─── SOURCE DATA

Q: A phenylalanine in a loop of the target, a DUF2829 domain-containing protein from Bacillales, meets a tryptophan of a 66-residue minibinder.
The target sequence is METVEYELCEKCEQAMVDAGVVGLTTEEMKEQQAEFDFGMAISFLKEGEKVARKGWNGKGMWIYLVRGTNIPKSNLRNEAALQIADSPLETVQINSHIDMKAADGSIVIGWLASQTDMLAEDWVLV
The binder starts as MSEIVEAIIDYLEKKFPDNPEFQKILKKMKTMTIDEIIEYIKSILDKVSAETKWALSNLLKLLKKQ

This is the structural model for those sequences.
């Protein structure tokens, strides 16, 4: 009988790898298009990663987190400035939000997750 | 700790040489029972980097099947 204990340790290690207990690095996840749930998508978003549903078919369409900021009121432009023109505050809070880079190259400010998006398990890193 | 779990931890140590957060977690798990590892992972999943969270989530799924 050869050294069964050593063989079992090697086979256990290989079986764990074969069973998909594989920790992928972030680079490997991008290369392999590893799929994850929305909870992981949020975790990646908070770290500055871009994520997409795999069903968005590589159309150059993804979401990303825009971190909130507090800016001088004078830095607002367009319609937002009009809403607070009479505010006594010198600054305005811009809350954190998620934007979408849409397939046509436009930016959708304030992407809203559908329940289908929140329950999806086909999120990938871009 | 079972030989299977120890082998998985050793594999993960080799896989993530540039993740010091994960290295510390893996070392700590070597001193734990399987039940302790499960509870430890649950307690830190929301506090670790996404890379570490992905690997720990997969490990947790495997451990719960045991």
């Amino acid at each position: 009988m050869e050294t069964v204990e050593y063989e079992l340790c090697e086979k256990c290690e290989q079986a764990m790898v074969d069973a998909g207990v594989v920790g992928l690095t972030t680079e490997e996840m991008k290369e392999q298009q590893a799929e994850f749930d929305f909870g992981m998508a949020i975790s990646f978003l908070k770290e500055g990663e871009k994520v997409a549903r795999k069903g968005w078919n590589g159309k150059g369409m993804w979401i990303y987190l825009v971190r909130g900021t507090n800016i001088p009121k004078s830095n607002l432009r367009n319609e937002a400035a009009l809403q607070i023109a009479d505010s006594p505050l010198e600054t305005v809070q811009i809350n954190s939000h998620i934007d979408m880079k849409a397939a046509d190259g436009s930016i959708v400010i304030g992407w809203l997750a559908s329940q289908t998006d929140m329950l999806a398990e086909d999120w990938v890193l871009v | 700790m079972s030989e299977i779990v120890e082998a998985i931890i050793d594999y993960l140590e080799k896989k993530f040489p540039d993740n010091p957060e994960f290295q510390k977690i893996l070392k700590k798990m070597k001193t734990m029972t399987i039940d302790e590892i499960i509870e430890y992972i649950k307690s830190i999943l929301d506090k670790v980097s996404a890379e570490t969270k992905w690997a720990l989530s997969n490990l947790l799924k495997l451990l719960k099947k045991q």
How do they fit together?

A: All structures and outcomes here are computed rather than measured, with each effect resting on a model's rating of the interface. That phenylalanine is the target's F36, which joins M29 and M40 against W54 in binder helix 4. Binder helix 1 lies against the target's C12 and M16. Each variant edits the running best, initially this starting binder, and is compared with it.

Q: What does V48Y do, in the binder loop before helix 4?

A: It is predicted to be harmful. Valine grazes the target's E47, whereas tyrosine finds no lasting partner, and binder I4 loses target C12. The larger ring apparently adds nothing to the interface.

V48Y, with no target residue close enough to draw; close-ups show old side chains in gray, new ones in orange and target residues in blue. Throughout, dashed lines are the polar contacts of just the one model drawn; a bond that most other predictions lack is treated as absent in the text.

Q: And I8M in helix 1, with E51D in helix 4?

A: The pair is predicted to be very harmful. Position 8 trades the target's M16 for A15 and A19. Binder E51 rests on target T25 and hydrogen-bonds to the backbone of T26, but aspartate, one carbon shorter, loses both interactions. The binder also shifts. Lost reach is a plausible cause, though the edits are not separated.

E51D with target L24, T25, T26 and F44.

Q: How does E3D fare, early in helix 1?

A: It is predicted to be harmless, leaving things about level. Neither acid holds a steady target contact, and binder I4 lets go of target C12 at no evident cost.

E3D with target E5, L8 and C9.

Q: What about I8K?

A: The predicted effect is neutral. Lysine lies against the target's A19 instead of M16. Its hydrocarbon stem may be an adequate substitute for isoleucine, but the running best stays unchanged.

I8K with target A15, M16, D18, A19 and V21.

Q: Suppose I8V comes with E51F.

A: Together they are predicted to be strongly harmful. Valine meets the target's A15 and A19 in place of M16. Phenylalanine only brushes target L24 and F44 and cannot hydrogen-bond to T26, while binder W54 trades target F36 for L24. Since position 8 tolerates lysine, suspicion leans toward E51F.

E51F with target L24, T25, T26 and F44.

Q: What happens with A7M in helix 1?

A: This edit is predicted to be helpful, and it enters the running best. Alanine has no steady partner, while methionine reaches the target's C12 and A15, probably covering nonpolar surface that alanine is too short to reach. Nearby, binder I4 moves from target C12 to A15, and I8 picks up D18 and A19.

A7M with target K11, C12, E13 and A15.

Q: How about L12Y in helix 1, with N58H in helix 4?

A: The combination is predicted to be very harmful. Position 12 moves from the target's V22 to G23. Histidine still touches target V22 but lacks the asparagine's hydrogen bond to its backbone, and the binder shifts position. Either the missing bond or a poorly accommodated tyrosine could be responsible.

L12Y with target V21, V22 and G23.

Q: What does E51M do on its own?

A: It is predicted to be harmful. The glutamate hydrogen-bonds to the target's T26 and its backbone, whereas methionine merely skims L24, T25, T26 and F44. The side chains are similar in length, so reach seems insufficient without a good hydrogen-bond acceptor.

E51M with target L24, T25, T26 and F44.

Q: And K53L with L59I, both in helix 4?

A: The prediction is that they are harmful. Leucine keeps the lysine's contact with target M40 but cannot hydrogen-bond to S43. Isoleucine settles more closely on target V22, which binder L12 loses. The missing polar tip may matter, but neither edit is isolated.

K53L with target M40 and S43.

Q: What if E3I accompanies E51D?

──────

TASK PROMPT
Send back exactly the lines of the listing above starting at the one with "A: It is predicted to be harmful. The" and ending at the one with "A: The prediction", inclusive, and no others.

SOLVED EXERCISE
A: It is predicted to be harmful. The glutamate hydrogen-bonds to the target's T26 and its backbone, whereas methionine merely skims L24, T25, T26 and F44. The side chains are similar in length, so reach seems insufficient without a good hydrogen-bond acceptor.

E51M with target L24, T25, T26 and F44.

Q: And K53L with L59I, both in helix 4?

A: The prediction is that they are harmful. Leucine keeps the lysine's contact with target M40 but cannot hydrogen-bond to S43. Isoleucine settles more closely on target V22, which binder L12 loses. The missing polar tip may matter, but neither edit is isolated.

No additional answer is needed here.